El artefacto que construyó Phillips en un garaje de Croydon era un producto de la posguerra, literalmente, porque lo hizo con piezas sobrantes de los bombarderos que entonces estaban en el desguace. Después de probar con alcohol y melaza para representar el dinero, llegó a la conclusión de que el capital no era ni dulce ni tóxico y que a lo que más se parecía era al agua. Del tanque del presupuesto salía el líquido coloreado por tuberías reguladas por diferentes válvulas que se abrían más o menos en función del gasto, el ahorro, los impuestos, la inversión o las exportaciones. La idea no era solo representar la economía para que los estudiantes comprendiesen su mecánica; Phillips pensaba que su máquina podía servir para que los políticos probasen sus ideas antes de ponerlas en práctica. Y la cosa funcionaba, incluso a veces demasiado bien. A una de sus presentaciones públicas asistieron en una ocasión el ministro de Finanzas y el gobernador del Banco de Inglaterra. Phillips puso al primero a controlar los grifos de la presión fiscal y el gasto, y al otro, el de los tipos de interés. El agua se desbordó y el suelo acabó empapado.

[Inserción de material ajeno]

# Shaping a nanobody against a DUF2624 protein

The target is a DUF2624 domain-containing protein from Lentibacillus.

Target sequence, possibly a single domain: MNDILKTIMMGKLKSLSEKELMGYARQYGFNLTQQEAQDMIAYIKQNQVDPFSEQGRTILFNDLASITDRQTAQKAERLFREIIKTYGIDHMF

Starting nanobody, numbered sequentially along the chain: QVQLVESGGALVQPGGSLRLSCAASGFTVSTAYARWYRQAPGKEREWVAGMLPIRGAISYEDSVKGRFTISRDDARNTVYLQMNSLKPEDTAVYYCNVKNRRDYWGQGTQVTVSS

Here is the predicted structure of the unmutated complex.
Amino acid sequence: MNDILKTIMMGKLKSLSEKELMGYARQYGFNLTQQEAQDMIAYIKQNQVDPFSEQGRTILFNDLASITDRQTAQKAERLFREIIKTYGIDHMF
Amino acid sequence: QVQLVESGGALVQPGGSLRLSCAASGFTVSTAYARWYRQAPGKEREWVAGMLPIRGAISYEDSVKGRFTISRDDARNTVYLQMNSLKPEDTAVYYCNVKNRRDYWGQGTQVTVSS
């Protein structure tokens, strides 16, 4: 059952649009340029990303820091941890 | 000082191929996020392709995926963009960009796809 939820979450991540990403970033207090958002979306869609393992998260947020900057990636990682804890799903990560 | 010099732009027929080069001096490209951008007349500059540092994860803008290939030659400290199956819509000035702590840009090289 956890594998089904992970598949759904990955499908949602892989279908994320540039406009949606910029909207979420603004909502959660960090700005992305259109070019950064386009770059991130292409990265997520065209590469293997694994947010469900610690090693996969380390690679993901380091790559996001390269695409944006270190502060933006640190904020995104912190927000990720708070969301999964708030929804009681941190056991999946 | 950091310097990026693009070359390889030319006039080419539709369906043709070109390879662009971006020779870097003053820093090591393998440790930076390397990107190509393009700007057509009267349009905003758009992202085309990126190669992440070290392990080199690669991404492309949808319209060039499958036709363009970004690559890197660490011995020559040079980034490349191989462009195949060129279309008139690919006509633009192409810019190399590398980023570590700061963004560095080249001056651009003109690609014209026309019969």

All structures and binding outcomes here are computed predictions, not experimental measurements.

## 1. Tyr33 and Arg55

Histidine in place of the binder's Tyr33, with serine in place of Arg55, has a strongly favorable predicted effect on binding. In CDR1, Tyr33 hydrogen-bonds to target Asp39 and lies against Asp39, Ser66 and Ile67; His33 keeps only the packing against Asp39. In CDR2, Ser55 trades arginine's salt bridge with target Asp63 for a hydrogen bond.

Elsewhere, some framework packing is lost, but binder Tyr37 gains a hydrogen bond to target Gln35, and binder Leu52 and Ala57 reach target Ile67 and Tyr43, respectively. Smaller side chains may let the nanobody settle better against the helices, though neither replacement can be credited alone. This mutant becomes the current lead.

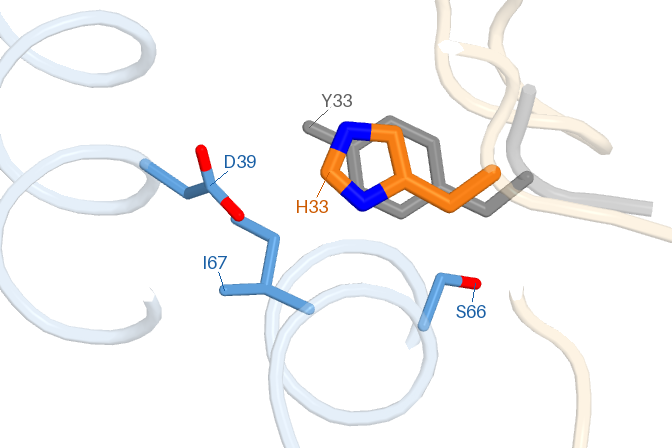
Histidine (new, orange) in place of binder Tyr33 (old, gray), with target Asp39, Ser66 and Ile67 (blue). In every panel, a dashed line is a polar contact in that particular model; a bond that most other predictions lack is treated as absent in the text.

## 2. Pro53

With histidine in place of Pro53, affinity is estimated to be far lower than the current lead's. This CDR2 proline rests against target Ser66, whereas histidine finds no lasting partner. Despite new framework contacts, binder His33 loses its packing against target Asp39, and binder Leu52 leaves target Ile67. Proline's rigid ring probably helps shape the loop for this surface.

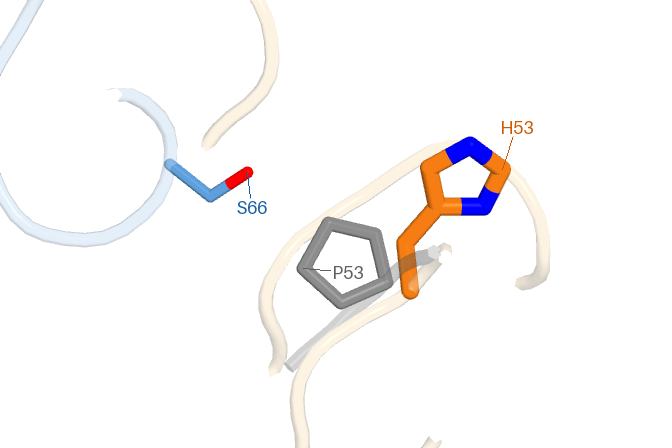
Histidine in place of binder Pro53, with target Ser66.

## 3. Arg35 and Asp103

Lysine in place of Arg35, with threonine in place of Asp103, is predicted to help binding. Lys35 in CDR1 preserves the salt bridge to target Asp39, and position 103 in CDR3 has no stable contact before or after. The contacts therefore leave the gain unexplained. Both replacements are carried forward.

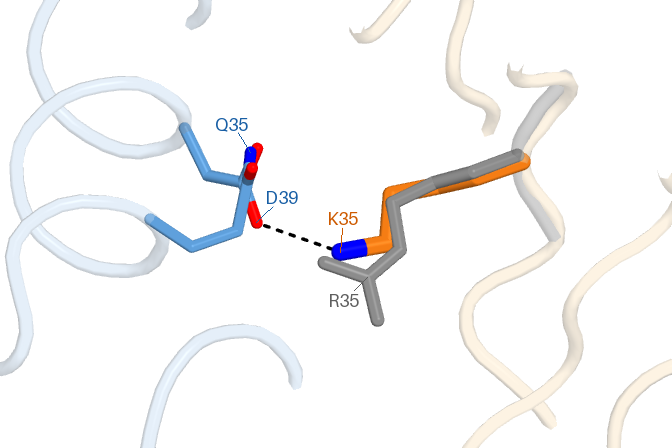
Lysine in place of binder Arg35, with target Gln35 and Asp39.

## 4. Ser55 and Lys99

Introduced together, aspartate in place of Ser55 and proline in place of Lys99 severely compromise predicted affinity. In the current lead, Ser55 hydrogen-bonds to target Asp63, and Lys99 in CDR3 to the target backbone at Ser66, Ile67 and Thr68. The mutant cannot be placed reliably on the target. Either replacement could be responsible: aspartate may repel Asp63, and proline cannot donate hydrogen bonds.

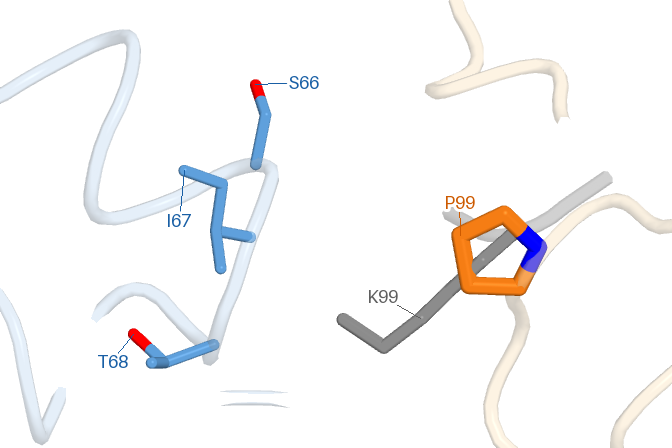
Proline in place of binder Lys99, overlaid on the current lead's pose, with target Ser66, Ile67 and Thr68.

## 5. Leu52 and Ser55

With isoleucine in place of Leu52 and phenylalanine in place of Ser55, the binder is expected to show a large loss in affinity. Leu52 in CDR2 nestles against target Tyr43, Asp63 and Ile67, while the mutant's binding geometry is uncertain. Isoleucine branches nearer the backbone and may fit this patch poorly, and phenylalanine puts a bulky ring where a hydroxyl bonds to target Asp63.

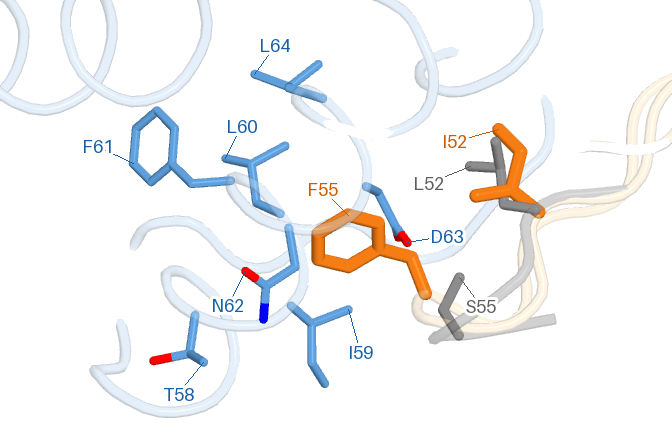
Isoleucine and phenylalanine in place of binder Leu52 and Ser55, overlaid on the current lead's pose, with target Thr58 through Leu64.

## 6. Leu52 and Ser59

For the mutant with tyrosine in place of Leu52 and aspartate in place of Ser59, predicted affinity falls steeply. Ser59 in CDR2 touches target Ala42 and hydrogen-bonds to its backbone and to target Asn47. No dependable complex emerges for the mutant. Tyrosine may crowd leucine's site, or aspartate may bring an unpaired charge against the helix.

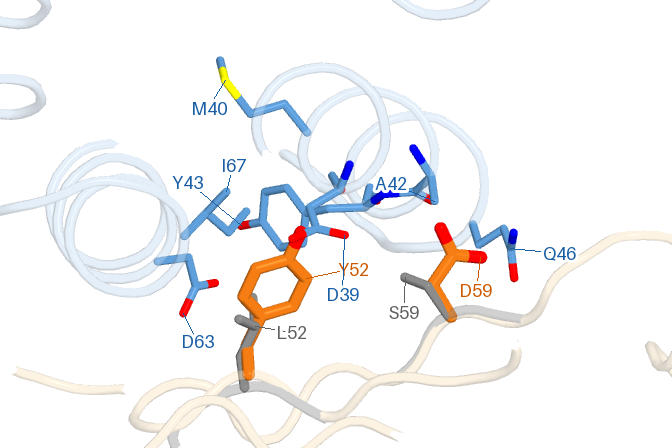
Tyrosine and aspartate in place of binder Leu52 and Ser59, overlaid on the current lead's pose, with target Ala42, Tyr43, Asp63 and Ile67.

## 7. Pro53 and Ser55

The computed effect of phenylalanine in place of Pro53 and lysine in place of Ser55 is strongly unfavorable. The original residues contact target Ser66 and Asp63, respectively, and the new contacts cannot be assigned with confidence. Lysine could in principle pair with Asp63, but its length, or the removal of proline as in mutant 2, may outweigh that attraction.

Para ser más precisos, la máquina de Phillips, en realidad, no era un modelo de la economía, sino el de su interpretación keynesiana que estaba entonces en boga. Tenía sus limitaciones: no había grifos para considerar la inflación ni los vaivenes del crédito. De modo que, cuando se pusieron de moda las políticas monetaristas en los años setenta, el modelo hidráulico de Phillips cayó en desuso y sus máquinas (llegó a construir más de una docena) acabaron en los sótanos de las universidades como si se tratara de trastos viejos. Sin embargo, la idea central del armatoste de Phillips era correcta, hasta se puede decir que poética: el dinero es un fluido que corre por las venas y las arterias de la economía, que a su vez es como un cuerpo humano; los excesos la enferman y su equilibro es siempre inestable. Recientemente, en medio de la crisis económica actual, alguien se acordó de la máquina de Phillips y rescató una en Cambridge para restaurarla. Lo intentaron primero los economistas, pero no eran capaces de hacerla funcionar. Al final hubo que llamar a un ingeniero mecánico, que la puso a punto sin grandes dificultades. Dijo que los economistas la habían conectado mal y que por eso no funcionaba.